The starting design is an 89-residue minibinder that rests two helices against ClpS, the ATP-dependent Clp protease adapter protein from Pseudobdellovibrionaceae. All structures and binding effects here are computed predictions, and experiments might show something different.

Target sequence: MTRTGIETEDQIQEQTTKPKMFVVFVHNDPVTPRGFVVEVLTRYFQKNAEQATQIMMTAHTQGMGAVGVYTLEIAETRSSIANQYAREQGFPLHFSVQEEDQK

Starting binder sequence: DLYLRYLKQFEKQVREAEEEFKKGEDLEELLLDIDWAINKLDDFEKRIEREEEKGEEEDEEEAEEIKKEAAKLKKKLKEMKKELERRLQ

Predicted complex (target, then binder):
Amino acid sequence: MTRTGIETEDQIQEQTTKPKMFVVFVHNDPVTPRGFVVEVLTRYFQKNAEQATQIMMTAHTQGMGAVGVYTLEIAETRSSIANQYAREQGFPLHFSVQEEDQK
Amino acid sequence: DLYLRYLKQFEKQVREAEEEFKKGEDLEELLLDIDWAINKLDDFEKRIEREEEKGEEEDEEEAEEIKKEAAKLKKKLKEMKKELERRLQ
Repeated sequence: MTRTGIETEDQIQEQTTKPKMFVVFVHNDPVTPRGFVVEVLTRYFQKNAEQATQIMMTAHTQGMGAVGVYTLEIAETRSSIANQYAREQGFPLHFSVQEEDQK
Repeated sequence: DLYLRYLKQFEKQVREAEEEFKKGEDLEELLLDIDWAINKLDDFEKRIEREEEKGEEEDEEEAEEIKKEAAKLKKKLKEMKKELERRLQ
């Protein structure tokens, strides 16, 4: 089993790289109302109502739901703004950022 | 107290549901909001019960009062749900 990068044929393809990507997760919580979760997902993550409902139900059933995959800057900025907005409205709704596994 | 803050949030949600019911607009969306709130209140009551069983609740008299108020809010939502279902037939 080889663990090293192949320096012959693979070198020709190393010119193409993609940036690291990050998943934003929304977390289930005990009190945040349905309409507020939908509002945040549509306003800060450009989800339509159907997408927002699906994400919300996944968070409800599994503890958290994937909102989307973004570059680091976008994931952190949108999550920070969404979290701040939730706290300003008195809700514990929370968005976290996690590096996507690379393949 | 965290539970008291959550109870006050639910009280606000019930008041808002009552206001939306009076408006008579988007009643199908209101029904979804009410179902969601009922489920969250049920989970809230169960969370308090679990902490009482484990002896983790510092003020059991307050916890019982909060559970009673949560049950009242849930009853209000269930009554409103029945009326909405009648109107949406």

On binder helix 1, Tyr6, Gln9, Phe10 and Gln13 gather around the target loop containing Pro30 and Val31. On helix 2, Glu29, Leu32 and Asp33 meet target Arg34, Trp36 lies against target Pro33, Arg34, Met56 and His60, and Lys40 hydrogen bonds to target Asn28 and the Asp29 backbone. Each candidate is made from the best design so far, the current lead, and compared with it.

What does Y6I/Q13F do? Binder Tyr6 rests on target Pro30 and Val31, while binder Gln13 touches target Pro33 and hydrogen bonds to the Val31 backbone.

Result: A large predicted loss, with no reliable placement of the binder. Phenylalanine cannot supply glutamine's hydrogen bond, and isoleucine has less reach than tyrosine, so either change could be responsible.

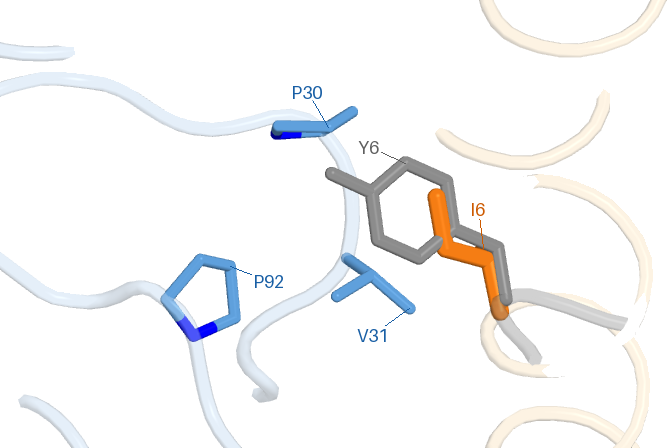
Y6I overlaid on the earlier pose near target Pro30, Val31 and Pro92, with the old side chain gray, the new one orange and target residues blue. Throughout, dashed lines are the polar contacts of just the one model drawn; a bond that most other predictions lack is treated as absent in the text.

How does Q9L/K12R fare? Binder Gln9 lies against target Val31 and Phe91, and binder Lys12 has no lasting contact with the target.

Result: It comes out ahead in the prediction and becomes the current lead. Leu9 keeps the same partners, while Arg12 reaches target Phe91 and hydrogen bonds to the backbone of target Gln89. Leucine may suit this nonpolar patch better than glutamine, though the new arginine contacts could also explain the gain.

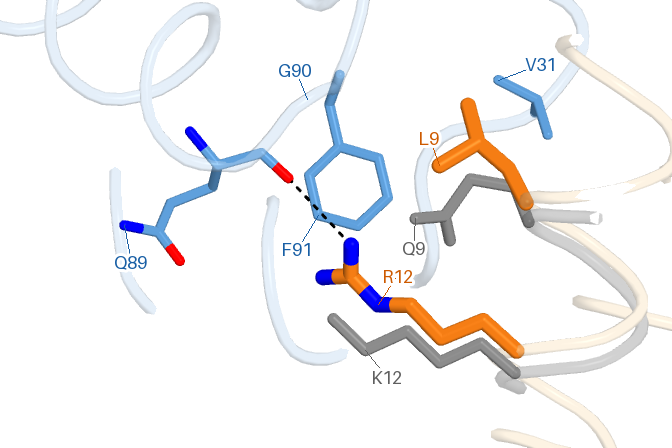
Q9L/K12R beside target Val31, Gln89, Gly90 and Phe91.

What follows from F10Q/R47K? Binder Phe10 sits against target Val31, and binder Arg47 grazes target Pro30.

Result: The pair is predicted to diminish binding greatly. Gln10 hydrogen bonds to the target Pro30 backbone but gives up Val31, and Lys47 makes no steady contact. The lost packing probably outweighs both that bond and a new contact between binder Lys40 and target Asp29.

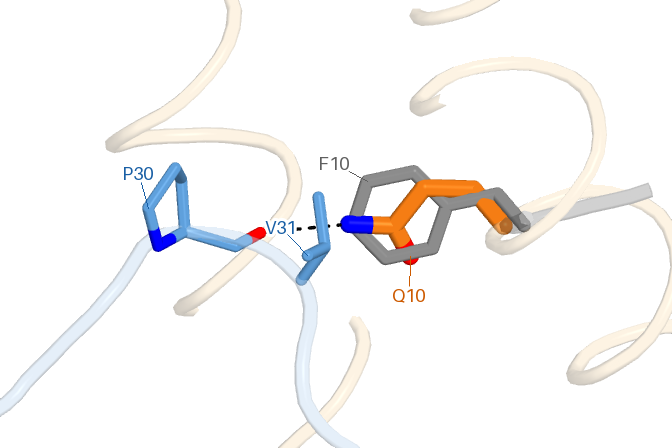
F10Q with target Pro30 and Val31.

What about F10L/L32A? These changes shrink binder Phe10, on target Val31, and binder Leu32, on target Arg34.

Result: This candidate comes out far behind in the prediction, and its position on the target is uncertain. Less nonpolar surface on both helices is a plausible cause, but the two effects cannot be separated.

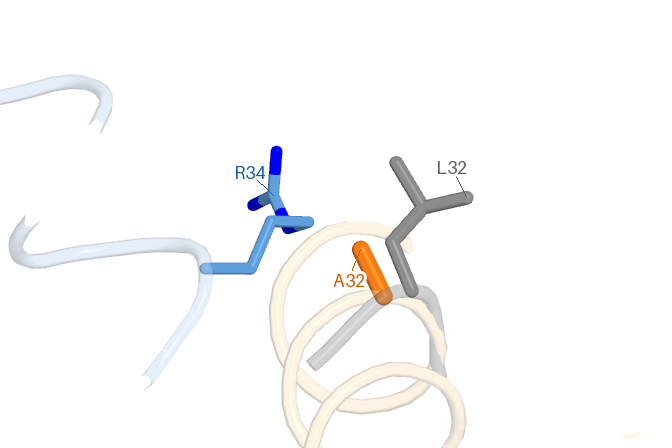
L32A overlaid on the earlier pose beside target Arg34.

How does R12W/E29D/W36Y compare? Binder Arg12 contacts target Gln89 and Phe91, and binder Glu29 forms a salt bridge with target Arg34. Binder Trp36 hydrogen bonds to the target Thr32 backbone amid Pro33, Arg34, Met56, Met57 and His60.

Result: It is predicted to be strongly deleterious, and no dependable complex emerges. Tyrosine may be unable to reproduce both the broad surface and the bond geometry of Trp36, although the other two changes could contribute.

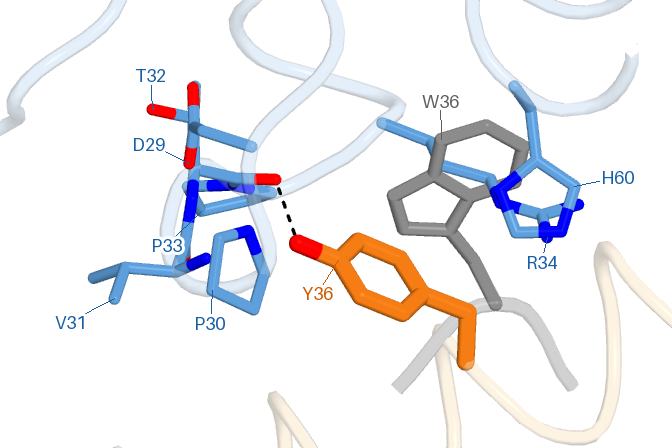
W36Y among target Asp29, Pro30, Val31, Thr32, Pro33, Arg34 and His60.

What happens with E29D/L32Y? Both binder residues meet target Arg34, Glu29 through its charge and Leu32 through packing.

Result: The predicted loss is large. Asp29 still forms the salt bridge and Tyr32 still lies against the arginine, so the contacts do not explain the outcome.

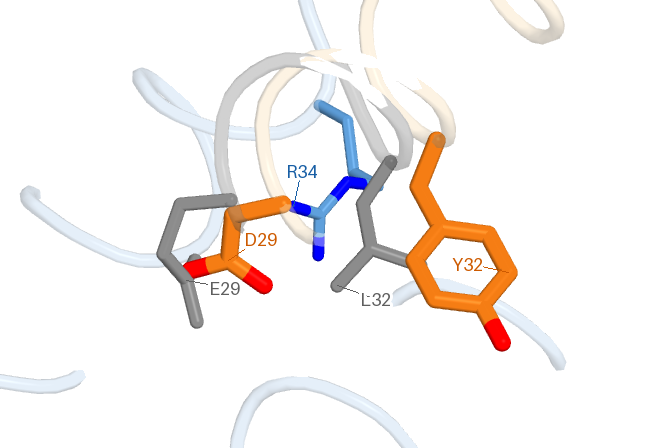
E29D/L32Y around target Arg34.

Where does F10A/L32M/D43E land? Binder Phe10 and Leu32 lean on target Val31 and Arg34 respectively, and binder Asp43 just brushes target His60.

*-*-*

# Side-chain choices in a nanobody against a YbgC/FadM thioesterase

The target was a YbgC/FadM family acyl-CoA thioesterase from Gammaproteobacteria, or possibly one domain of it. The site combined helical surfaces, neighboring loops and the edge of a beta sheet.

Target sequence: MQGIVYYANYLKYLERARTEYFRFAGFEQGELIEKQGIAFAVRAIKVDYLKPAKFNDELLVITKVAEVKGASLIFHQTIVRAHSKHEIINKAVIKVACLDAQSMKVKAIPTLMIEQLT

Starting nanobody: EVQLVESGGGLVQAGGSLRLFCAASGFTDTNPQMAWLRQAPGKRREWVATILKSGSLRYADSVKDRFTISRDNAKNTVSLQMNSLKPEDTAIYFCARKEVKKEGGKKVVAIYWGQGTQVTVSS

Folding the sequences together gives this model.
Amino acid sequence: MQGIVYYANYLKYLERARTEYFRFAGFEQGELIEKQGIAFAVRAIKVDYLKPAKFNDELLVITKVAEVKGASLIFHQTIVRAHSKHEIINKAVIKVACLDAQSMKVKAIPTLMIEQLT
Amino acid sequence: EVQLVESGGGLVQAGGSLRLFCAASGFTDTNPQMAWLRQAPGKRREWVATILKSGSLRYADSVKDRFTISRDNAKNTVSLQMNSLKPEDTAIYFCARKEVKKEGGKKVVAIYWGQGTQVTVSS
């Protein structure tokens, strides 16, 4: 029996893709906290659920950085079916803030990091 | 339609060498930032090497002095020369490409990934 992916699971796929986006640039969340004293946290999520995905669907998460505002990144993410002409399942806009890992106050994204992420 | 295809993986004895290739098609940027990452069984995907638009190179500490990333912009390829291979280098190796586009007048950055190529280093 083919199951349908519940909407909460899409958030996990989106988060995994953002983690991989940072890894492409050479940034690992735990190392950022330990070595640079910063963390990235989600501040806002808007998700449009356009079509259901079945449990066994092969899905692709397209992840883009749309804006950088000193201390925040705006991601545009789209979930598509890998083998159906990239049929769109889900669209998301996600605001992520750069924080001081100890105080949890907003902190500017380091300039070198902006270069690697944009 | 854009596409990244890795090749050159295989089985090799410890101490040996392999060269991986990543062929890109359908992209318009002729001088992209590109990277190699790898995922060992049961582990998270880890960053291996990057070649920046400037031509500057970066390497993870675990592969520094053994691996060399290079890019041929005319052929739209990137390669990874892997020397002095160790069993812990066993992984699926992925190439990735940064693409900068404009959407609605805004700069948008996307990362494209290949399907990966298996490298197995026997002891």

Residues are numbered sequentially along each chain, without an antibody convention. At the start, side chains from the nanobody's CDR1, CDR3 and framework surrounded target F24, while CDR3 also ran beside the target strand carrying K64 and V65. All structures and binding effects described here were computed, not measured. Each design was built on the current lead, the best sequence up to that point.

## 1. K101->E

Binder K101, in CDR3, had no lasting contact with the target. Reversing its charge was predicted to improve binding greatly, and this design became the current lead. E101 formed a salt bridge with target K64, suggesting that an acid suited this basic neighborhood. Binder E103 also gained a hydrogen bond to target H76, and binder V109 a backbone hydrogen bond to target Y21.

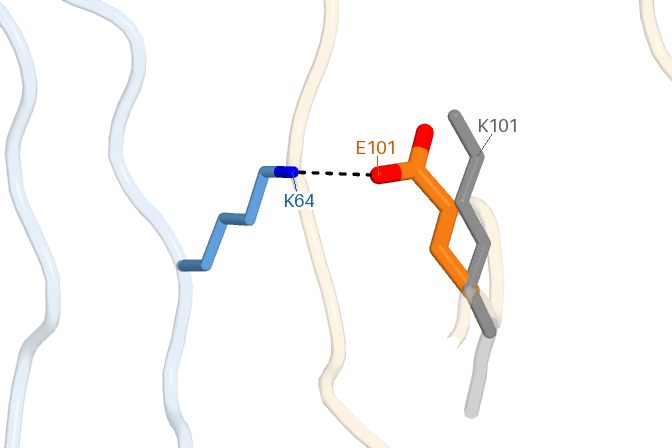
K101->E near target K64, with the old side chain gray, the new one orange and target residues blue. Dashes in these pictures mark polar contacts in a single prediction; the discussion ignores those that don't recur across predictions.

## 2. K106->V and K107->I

*-*-*

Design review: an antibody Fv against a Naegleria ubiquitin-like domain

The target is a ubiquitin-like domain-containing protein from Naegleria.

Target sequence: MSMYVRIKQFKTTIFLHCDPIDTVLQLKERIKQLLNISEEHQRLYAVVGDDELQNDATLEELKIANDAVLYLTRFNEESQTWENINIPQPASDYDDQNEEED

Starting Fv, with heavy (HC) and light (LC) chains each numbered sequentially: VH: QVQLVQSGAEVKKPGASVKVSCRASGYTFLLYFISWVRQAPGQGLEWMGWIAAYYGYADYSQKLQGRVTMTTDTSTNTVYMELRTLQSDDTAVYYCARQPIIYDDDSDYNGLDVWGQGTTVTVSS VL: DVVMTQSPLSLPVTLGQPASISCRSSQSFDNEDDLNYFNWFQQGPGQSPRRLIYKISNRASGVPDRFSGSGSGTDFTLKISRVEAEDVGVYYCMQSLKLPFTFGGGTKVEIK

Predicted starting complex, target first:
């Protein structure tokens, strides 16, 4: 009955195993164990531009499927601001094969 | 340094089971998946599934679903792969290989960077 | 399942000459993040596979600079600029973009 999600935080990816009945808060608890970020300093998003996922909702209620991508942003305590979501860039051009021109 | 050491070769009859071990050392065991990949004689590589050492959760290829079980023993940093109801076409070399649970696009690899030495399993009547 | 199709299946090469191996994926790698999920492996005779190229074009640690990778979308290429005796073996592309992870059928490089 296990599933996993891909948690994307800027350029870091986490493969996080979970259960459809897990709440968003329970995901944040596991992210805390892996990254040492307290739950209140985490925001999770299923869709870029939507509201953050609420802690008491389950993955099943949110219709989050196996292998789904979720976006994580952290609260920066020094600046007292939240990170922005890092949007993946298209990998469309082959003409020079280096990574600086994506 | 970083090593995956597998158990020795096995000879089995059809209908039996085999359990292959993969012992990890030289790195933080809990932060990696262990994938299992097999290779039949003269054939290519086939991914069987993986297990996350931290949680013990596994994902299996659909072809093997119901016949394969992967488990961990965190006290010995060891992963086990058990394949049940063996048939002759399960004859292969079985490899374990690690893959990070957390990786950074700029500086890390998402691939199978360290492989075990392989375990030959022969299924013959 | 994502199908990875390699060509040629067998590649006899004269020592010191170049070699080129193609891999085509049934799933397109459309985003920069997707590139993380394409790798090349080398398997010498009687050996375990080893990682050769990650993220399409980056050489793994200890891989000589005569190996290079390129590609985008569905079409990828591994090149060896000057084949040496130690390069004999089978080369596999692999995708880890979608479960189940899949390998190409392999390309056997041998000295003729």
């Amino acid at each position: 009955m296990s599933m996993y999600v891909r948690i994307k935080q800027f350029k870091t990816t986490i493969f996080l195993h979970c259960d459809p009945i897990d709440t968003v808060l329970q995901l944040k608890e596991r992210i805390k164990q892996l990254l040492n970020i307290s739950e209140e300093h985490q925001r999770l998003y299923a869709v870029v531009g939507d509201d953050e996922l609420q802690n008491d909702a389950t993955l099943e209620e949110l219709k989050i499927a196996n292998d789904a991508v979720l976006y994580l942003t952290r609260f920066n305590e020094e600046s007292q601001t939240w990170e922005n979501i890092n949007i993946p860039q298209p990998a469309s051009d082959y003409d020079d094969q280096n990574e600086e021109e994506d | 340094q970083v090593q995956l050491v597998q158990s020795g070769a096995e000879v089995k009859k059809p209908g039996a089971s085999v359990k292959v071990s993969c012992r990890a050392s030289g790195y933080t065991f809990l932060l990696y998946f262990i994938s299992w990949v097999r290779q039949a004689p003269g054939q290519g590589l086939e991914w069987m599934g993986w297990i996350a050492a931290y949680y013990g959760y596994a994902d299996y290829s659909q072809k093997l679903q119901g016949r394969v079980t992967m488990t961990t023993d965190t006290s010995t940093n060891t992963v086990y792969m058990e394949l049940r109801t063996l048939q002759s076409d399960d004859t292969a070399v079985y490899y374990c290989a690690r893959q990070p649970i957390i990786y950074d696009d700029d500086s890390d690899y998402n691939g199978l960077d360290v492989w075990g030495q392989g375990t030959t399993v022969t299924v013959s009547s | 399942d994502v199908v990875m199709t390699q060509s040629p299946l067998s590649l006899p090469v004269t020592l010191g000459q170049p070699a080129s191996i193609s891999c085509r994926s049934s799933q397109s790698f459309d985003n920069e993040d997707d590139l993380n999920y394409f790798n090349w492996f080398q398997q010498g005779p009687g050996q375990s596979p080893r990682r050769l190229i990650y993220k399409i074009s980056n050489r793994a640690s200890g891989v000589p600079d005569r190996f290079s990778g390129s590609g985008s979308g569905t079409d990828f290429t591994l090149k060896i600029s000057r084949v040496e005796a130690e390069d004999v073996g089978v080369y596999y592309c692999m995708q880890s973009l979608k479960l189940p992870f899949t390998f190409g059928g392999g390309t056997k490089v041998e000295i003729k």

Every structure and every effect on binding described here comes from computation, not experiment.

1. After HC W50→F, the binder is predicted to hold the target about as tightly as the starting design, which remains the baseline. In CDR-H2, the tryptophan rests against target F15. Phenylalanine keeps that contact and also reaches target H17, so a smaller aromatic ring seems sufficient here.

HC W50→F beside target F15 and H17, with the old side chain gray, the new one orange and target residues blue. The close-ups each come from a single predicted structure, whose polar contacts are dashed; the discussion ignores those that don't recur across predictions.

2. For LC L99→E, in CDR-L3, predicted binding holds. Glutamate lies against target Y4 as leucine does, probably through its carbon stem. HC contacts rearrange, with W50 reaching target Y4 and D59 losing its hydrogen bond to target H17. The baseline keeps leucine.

*-*-*

■ **Your instructions**
Please transcribe exactly the part of the records that opens with the line containing "Result: It is" and closes with the line containing "Where does F10A/L32M/D43E", both ends included, and leave out the pictures.

■ **Response to this exercise**
Result: It is predicted to be strongly deleterious, and no dependable complex emerges. Tyrosine may be unable to reproduce both the broad surface and the bond geometry of Trp36, although the other two changes could contribute.

W36Y among target Asp29, Pro30, Val31, Thr32, Pro33, Arg34 and His60.

What happens with E29D/L32Y? Both binder residues meet target Arg34, Glu29 through its charge and Leu32 through packing.

Result: The predicted loss is large. Asp29 still forms the salt bridge and Tyr32 still lies against the arginine, so the contacts do not explain the outcome.

E29D/L32Y around target Arg34.

Where does F10A/L32M/D43E land? Binder Phe10 and Leu32 lean on target Val31 and Arg34 respectively, and binder Asp43 just brushes target His60.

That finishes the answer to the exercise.